SUPPLIED DATA
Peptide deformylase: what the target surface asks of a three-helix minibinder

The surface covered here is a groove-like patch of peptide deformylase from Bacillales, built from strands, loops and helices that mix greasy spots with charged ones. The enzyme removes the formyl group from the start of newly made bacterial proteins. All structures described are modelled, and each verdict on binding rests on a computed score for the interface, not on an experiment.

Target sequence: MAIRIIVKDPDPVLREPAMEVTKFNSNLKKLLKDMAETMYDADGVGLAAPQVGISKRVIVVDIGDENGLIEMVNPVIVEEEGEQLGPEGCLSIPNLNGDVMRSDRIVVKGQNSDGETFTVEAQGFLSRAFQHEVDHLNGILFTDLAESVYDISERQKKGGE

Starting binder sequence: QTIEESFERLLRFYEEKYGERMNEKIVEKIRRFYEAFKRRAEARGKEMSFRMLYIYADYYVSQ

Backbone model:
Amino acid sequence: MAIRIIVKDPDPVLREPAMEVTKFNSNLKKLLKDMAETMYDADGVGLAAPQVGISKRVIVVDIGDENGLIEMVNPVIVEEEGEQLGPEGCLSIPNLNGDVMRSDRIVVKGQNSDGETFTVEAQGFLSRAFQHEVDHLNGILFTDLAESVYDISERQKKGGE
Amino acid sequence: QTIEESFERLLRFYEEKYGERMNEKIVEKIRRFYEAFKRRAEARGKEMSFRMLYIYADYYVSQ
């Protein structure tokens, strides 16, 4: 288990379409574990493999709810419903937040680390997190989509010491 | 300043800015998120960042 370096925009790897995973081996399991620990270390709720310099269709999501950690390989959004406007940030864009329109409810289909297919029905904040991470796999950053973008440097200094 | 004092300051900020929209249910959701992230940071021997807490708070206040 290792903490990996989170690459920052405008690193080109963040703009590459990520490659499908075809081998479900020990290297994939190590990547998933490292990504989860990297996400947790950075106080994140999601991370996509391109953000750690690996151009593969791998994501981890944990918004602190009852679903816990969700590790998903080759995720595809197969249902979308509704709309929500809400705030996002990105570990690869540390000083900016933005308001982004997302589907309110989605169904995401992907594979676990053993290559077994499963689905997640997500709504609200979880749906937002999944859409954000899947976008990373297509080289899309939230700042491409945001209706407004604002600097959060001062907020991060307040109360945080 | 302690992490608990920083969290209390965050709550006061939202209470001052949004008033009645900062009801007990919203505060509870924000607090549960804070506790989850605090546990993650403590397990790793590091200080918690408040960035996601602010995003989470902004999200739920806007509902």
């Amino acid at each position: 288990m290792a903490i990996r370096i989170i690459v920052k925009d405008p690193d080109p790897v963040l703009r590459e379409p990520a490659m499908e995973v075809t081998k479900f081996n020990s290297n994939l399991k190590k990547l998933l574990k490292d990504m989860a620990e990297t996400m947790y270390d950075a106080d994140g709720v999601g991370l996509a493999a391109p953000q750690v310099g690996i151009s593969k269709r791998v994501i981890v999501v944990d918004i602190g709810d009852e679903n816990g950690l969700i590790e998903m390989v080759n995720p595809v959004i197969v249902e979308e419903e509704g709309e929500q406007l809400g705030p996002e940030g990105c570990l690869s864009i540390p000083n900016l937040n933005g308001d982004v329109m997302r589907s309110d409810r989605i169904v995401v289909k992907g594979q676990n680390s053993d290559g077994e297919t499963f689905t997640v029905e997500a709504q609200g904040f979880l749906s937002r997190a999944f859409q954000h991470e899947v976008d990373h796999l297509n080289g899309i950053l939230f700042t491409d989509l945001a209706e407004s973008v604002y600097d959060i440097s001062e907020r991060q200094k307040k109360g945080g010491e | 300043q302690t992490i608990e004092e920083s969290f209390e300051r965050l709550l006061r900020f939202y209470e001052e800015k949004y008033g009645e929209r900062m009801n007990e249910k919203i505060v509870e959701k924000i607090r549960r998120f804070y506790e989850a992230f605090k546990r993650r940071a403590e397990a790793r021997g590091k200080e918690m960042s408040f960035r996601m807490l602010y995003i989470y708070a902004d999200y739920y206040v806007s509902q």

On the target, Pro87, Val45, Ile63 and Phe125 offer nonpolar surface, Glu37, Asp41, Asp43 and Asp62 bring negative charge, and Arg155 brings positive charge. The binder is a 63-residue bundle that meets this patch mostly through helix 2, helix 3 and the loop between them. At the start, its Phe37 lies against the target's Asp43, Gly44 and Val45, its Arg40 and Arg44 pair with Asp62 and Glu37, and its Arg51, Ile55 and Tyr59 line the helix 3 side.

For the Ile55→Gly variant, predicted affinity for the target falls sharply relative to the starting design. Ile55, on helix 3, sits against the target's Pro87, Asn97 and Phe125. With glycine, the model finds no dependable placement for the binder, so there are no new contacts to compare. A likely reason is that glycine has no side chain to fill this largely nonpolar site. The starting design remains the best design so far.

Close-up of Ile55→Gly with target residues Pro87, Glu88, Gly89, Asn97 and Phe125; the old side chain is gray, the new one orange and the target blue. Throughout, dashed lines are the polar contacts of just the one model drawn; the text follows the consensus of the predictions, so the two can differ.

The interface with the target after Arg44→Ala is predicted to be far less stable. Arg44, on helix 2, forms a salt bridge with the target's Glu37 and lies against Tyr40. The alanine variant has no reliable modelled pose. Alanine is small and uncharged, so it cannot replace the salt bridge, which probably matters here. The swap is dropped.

REQUIREMENT
In the entries above, tally the lines that hold the string "QTIEESFERLLRFYEEKYGERMNEKIVEKIRRFYEAFKRRAEARGKEMSFRMLYIYADYYVSQ" and give only the count.

ANSWER BOX
2